Usually that did it. Usually running complex radio-projection equations in her head was enough to distract her. Except despite her best efforts, she was actually nervous about the job, and apparently the extra little touch of nervousness was enough to do it. The numbers sailed right out of her head. Poof. Just like that there she was, mind empty, with the narrow walls of the elevator closing in around her.

She could feel her palms start to sweat. The SI elevators were notoriously fast, but time stretched horrifically in the face of her fear. The little red numbers on the panel counted up. She wanted desperately to wipe her hands on her pants, but her arms were full of papers. Jackie kept trying to tell her to go paperless, why hadn’t she listened? She shuffled, tried to take a deep breath, and didn’t really succeed. Her chest constricted painfully.
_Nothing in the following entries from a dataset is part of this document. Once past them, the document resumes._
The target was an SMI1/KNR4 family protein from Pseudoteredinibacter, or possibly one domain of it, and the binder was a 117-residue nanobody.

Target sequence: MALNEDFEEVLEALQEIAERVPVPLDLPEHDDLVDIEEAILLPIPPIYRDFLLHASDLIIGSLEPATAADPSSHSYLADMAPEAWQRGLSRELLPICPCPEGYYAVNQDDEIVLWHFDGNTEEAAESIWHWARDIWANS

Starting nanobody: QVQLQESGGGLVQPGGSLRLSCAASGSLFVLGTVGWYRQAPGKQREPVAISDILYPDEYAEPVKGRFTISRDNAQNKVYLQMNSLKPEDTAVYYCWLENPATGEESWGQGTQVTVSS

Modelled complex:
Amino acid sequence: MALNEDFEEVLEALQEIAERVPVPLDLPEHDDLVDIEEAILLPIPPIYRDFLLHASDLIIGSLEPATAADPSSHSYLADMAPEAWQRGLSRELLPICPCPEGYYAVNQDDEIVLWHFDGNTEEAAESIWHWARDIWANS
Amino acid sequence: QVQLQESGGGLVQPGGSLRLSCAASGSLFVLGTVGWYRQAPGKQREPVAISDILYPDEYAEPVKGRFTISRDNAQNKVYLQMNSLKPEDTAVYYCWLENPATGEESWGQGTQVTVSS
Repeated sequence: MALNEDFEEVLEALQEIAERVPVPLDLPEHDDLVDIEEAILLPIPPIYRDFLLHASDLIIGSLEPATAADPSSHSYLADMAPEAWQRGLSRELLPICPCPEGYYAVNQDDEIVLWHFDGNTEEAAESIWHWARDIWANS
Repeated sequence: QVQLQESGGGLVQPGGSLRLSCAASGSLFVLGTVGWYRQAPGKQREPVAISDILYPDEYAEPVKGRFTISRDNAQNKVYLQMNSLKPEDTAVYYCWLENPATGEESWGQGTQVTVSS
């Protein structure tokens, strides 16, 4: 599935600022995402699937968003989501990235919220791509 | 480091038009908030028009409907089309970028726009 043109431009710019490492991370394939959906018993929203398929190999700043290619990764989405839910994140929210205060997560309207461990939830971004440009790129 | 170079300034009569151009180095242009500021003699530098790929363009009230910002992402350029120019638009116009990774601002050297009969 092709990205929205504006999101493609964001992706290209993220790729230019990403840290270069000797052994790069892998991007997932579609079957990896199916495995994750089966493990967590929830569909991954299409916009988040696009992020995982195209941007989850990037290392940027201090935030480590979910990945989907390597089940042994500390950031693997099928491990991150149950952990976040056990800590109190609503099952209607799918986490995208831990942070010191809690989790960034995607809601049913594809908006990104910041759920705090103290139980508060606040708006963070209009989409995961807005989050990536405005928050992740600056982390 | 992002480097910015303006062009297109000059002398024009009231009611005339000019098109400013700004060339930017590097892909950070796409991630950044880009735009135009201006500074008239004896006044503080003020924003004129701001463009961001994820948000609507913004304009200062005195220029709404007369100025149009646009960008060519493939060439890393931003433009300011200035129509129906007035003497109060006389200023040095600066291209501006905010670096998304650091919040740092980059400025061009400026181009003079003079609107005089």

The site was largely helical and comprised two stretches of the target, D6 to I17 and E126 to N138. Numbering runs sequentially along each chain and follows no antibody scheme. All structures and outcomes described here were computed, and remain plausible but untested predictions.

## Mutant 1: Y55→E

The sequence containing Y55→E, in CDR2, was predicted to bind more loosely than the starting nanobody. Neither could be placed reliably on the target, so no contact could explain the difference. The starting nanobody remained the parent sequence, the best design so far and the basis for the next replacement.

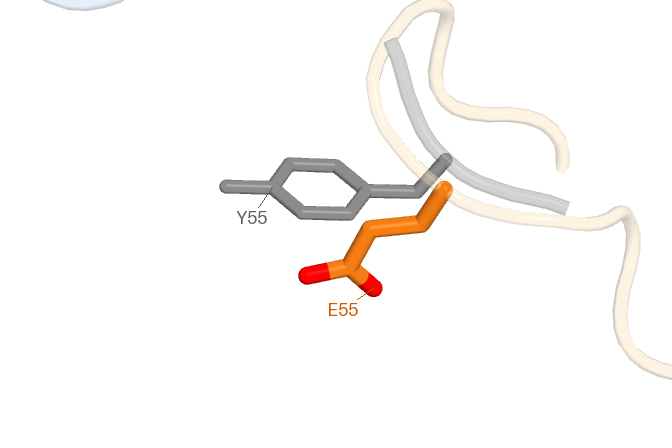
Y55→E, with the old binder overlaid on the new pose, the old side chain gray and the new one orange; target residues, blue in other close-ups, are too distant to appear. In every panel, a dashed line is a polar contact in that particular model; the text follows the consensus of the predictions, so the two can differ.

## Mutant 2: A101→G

She really wished the doors would open, just for a second, just to let in some air because suddenly the little box was stifling. She was pretty sure it could fit eight more people, but it really felt like the walls were pressed right up against her. But the elevator didn’t stop. It was like for once nobody else had anywhere to go. She’d never ridden an elevator in the tower that didn’t stop at least four times before, why was it suddenly determined to get her where she needed to go?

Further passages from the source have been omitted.